The problem - When the string "nanobody" is part of a line in the data below, report the whole line.

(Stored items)

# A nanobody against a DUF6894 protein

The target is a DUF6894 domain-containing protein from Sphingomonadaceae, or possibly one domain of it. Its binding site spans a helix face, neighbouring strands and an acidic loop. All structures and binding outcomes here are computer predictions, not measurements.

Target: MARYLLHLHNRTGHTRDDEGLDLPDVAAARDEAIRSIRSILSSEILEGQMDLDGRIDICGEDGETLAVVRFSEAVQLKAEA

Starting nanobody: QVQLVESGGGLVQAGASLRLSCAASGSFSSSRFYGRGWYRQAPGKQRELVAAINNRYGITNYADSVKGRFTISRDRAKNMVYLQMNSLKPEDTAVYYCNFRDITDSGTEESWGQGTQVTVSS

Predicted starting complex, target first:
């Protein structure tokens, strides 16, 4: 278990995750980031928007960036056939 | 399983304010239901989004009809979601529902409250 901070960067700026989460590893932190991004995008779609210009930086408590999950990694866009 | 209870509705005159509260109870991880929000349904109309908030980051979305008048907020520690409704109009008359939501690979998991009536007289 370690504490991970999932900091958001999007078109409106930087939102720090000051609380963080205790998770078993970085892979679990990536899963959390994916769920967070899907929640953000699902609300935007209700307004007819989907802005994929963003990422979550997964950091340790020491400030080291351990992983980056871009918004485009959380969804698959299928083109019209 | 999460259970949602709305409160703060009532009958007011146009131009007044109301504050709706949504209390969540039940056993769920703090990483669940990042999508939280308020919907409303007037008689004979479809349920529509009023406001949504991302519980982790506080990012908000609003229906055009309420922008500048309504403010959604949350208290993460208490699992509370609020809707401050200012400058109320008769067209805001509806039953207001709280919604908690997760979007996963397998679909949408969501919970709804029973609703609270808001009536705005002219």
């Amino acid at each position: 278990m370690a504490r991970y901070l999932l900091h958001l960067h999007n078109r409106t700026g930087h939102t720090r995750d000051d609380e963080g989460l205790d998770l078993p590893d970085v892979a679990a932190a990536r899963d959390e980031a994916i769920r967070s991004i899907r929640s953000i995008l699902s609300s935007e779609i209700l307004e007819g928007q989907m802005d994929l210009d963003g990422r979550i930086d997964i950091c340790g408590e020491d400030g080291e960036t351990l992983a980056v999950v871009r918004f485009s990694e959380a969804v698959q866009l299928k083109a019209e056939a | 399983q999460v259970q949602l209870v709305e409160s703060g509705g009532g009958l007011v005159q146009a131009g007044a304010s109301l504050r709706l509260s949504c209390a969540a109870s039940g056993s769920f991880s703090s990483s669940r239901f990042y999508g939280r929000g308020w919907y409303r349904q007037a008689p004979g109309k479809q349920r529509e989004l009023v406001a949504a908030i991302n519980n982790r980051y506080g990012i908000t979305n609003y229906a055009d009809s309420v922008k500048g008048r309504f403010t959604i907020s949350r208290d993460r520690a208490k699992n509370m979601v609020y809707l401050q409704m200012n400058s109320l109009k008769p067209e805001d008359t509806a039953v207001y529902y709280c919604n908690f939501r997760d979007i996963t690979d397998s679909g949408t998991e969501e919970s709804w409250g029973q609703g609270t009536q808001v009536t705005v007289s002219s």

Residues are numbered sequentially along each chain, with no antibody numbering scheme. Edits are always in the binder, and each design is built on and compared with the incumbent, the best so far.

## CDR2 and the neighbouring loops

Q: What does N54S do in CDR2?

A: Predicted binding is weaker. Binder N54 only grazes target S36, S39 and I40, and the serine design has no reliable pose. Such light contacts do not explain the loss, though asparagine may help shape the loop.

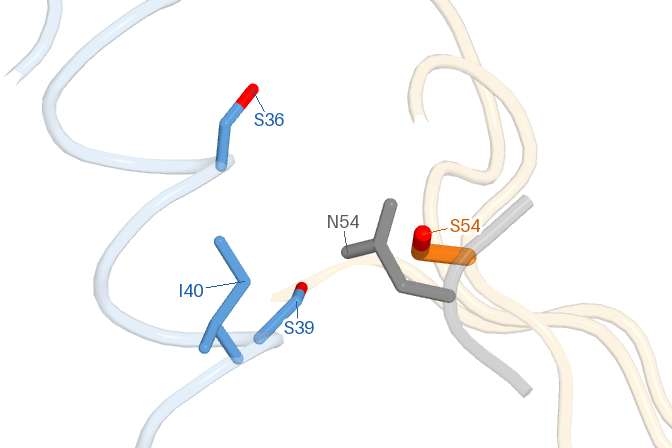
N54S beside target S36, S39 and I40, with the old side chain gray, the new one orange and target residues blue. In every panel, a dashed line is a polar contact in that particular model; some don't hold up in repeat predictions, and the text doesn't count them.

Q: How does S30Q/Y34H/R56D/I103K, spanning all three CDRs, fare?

Task output -
# A nanobody against a DUF6894 protein
Starting nanobody: QVQLVESGGGLVQAGASLRLSCAASGSFSSSRFYGRGWYRQAPGKQRELVAAINNRYGITNYADSVKGRFTISRDRAKNMVYLQMNSLKPEDTAVYYCNFRDITDSGTEESWGQGTQVTVSS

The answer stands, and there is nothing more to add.